What this task involves
Below this line are records; write out exactly the lines from the one containing "Mutant 6. Glu8Gln" through the one containing "Ala19Val is shown", with the pictures left out.

Collected data entries
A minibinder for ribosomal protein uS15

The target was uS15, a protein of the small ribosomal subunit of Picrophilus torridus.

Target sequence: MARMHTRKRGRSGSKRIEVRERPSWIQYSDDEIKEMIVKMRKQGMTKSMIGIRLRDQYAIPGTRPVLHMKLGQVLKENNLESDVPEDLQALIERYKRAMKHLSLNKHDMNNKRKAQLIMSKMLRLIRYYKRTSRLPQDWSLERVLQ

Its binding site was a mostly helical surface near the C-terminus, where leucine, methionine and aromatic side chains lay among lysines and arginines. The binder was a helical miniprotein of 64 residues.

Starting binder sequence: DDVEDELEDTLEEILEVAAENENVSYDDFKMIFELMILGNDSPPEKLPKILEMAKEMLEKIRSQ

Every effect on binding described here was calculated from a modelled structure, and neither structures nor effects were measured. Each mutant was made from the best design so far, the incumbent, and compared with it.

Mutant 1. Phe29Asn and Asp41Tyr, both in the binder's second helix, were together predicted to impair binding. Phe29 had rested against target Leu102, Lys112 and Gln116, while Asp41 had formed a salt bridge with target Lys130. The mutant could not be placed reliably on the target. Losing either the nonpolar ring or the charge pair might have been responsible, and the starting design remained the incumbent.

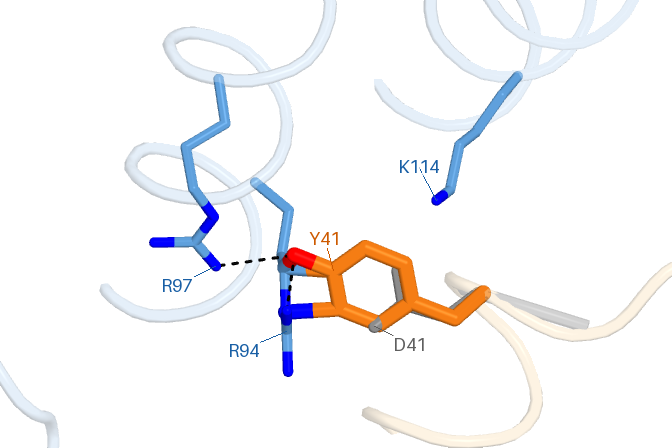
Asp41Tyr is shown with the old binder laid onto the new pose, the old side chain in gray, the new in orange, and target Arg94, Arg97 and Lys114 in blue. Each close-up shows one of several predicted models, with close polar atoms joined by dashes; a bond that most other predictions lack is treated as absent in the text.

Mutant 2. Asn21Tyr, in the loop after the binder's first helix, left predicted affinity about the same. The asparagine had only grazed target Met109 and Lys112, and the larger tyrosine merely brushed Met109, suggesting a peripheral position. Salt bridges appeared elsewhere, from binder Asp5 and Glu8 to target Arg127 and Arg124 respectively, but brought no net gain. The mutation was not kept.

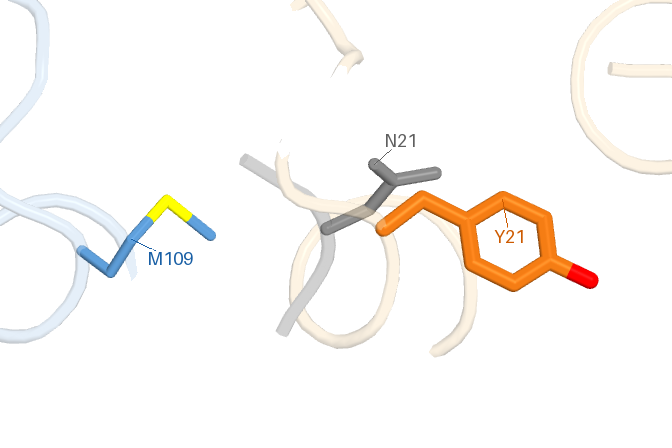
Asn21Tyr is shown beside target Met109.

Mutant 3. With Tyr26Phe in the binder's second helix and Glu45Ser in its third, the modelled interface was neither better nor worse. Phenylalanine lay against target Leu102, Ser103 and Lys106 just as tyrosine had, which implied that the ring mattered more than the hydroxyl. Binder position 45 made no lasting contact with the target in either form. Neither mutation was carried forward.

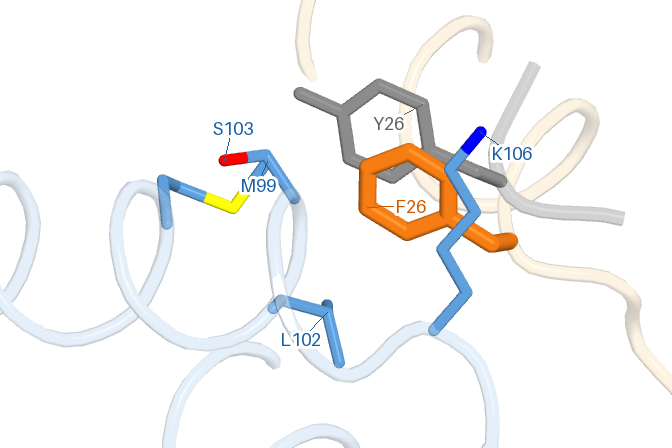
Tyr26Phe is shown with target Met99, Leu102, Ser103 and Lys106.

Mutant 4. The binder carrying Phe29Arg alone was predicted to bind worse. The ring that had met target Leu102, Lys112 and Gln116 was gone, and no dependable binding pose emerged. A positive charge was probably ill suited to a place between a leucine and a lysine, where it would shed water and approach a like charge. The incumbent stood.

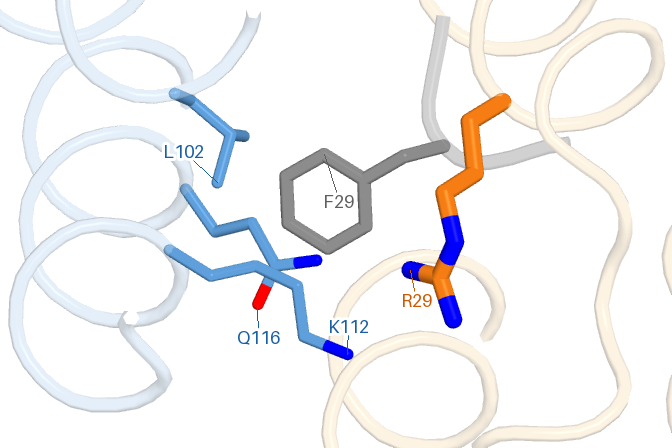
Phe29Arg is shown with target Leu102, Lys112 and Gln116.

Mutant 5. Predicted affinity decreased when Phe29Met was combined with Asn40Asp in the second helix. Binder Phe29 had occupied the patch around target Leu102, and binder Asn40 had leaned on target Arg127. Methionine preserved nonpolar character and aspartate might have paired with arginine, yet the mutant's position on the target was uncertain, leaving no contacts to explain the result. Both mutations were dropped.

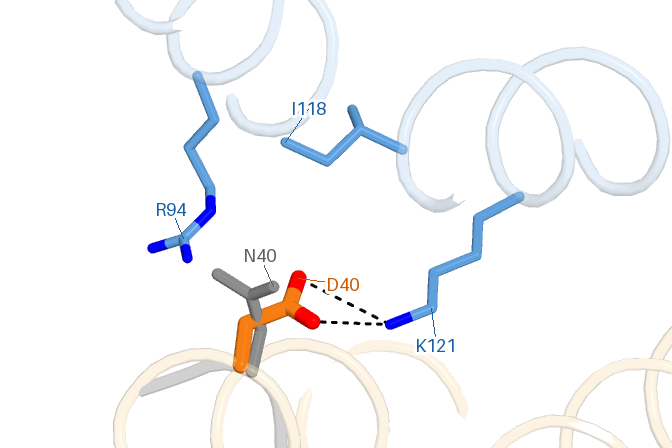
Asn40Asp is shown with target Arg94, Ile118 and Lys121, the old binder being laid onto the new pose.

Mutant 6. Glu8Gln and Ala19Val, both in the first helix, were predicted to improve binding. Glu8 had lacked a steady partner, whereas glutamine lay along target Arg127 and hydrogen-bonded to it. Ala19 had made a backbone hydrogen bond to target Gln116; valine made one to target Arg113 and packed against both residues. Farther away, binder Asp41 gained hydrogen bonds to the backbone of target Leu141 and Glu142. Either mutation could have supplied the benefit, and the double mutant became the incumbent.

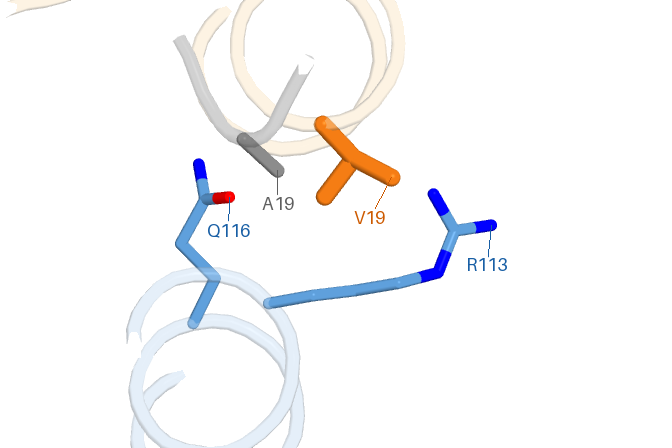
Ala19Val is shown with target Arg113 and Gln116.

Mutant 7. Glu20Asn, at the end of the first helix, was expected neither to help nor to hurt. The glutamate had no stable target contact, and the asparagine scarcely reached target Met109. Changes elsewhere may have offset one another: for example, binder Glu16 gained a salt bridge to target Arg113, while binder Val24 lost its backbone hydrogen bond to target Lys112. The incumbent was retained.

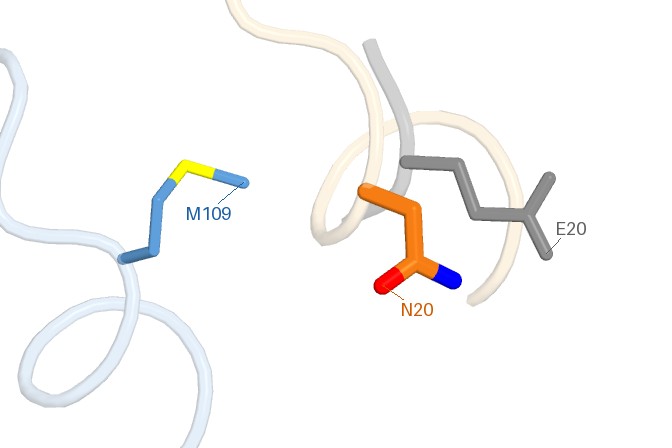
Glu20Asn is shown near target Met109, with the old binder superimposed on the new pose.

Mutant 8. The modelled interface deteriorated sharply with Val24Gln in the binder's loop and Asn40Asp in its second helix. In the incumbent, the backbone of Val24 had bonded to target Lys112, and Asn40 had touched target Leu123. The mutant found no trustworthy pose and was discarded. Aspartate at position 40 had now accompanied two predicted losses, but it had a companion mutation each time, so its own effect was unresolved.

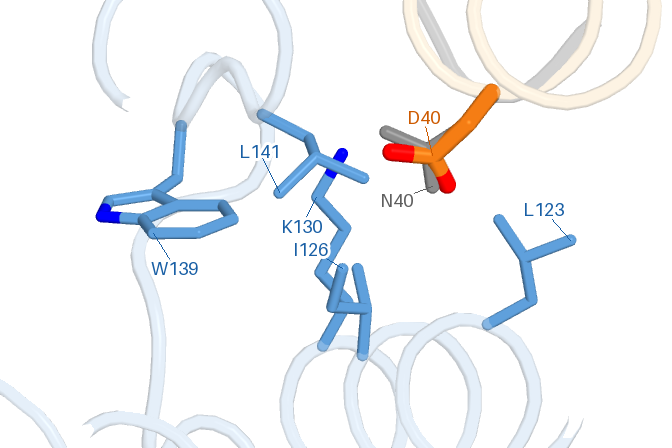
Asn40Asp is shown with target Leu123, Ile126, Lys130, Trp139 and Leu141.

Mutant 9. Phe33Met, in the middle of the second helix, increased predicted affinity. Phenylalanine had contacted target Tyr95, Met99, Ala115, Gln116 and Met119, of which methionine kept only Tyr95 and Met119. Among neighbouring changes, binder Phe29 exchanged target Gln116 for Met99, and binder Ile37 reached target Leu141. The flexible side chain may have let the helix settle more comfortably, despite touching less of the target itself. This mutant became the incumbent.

...

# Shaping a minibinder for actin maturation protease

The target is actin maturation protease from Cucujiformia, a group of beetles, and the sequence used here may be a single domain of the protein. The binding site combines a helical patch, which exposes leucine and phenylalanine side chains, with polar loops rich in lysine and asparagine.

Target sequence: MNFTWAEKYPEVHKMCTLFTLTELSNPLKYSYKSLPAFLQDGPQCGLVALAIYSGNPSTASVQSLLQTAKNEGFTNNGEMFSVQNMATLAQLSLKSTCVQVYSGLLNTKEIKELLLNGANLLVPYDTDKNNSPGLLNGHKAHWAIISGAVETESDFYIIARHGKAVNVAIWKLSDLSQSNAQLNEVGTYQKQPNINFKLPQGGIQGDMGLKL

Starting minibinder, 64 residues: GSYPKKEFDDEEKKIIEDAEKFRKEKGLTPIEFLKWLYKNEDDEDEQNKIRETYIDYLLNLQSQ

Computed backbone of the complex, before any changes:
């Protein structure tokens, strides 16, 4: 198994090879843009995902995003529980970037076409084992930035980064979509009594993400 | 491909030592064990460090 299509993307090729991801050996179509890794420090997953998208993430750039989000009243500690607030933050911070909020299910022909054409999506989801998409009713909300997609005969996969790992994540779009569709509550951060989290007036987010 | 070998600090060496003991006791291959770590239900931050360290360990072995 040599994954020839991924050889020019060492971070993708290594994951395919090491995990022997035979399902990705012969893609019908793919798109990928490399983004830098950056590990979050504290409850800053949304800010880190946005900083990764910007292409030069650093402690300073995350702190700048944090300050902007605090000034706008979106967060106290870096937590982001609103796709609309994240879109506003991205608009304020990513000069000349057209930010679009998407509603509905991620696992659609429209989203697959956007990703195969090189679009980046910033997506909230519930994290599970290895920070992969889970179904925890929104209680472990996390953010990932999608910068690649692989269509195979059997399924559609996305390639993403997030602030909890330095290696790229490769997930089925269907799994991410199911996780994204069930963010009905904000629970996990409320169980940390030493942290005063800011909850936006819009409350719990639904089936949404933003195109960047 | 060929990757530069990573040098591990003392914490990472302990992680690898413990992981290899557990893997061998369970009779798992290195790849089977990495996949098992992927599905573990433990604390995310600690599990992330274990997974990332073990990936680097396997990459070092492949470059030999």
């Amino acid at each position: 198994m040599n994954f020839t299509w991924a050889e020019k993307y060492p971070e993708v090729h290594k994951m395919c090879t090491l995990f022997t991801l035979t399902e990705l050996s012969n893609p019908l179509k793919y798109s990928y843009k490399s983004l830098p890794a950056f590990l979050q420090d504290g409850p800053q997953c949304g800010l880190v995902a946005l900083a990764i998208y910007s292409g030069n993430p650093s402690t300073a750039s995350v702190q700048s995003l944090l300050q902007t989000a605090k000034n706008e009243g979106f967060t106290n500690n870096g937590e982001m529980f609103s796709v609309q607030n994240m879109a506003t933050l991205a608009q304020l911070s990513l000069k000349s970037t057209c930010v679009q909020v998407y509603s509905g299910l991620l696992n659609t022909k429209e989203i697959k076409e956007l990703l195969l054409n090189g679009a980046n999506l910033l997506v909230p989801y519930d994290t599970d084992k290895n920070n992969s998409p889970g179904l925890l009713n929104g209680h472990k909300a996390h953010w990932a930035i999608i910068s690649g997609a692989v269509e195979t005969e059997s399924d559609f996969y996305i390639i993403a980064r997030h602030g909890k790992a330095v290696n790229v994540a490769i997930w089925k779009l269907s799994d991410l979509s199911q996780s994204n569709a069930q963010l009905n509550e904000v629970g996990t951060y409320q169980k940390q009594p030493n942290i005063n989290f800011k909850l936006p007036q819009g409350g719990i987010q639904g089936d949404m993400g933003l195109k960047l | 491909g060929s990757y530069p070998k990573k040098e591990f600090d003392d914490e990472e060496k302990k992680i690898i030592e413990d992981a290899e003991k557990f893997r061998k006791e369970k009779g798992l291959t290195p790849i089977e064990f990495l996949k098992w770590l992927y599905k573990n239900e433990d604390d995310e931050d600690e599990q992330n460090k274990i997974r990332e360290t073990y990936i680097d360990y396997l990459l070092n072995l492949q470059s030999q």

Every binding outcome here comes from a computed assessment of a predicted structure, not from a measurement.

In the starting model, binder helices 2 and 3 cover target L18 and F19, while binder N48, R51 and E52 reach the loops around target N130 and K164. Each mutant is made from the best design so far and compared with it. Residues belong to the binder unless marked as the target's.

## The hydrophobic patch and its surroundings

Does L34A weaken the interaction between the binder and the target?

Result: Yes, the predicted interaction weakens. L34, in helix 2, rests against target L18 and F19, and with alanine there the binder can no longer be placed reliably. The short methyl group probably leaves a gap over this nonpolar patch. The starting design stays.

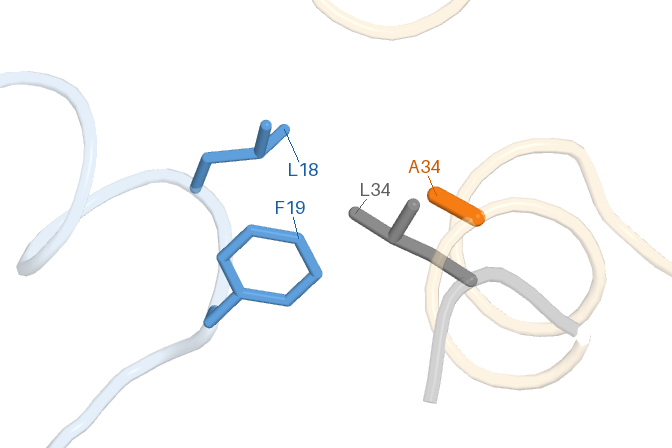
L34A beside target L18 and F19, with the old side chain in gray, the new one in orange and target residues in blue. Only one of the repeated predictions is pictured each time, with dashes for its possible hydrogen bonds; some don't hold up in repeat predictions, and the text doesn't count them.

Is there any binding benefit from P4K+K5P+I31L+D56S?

---

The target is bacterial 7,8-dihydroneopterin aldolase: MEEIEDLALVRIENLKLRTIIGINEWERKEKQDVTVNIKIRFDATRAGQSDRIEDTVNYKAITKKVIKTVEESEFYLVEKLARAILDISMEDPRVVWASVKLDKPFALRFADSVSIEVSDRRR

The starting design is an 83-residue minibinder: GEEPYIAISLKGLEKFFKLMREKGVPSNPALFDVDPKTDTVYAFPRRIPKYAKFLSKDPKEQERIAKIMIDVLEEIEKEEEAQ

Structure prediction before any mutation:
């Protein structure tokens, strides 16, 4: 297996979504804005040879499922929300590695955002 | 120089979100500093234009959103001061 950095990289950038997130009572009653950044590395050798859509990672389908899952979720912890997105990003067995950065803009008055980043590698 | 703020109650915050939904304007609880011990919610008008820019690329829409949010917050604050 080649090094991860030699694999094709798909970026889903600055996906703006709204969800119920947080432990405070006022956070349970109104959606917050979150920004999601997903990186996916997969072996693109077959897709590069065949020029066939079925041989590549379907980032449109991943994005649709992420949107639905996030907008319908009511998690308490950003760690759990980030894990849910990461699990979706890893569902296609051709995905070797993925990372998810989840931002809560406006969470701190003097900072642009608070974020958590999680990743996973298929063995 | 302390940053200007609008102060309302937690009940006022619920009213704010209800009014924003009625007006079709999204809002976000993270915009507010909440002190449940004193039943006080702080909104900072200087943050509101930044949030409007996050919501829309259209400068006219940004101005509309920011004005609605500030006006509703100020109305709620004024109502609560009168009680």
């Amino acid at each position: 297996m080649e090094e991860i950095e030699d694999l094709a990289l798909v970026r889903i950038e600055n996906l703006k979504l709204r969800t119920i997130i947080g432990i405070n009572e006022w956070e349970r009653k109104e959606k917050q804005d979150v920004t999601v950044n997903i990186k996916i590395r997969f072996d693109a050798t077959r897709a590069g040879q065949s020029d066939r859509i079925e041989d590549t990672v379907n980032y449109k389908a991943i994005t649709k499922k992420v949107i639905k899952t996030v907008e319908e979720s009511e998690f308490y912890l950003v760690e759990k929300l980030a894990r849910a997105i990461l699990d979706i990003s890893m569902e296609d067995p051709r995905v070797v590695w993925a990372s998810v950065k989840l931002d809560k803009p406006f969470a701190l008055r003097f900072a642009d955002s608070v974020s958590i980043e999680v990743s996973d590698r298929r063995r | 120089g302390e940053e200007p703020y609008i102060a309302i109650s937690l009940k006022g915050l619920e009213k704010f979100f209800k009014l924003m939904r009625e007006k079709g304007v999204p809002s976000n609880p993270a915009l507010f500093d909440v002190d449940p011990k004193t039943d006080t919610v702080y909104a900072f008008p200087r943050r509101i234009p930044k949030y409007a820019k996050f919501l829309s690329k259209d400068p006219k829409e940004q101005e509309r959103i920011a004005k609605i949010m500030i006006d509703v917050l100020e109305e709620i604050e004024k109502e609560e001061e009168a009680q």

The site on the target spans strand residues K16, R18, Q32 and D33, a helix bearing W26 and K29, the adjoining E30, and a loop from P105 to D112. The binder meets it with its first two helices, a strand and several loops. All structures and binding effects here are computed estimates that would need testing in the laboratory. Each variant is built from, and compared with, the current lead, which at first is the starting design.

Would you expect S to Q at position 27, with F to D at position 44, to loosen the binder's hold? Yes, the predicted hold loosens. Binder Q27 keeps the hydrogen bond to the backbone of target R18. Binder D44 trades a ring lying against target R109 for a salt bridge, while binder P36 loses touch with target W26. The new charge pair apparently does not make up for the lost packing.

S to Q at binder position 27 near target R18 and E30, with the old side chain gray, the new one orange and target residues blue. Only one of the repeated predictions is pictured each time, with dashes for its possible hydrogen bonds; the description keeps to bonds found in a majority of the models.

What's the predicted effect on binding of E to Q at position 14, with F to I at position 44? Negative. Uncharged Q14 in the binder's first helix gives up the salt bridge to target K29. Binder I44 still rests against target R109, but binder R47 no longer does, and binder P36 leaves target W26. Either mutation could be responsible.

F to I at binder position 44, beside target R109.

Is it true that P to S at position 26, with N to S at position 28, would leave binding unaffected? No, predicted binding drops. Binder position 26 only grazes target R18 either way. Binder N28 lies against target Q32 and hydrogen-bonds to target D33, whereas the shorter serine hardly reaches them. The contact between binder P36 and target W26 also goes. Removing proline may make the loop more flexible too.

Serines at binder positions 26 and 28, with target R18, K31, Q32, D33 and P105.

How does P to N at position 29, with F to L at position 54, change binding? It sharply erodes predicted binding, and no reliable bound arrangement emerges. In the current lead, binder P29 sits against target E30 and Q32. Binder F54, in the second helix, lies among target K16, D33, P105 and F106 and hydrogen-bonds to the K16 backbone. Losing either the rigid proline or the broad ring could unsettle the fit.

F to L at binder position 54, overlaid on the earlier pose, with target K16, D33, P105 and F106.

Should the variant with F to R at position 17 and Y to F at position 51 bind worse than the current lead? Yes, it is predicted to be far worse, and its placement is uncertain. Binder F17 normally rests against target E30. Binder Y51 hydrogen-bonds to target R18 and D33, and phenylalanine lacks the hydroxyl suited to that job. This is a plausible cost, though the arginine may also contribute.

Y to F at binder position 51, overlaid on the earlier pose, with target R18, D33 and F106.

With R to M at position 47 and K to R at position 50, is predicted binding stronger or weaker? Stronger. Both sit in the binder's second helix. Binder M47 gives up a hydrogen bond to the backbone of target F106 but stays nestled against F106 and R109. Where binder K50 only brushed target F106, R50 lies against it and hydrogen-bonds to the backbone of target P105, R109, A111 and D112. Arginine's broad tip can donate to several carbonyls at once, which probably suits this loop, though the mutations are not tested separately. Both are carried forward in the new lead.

Response
Mutant 6. Glu8Gln and Ala19Val, both in the first helix, were predicted to improve binding. Glu8 had lacked a steady partner, whereas glutamine lay along target Arg127 and hydrogen-bonded to it. Ala19 had made a backbone hydrogen bond to target Gln116; valine made one to target Arg113 and packed against both residues. Farther away, binder Asp41 gained hydrogen bonds to the backbone of target Leu141 and Glu142. Either mutation could have supplied the benefit, and the double mutant became the incumbent.

Ala19Val is shown with target Arg113 and Gln116.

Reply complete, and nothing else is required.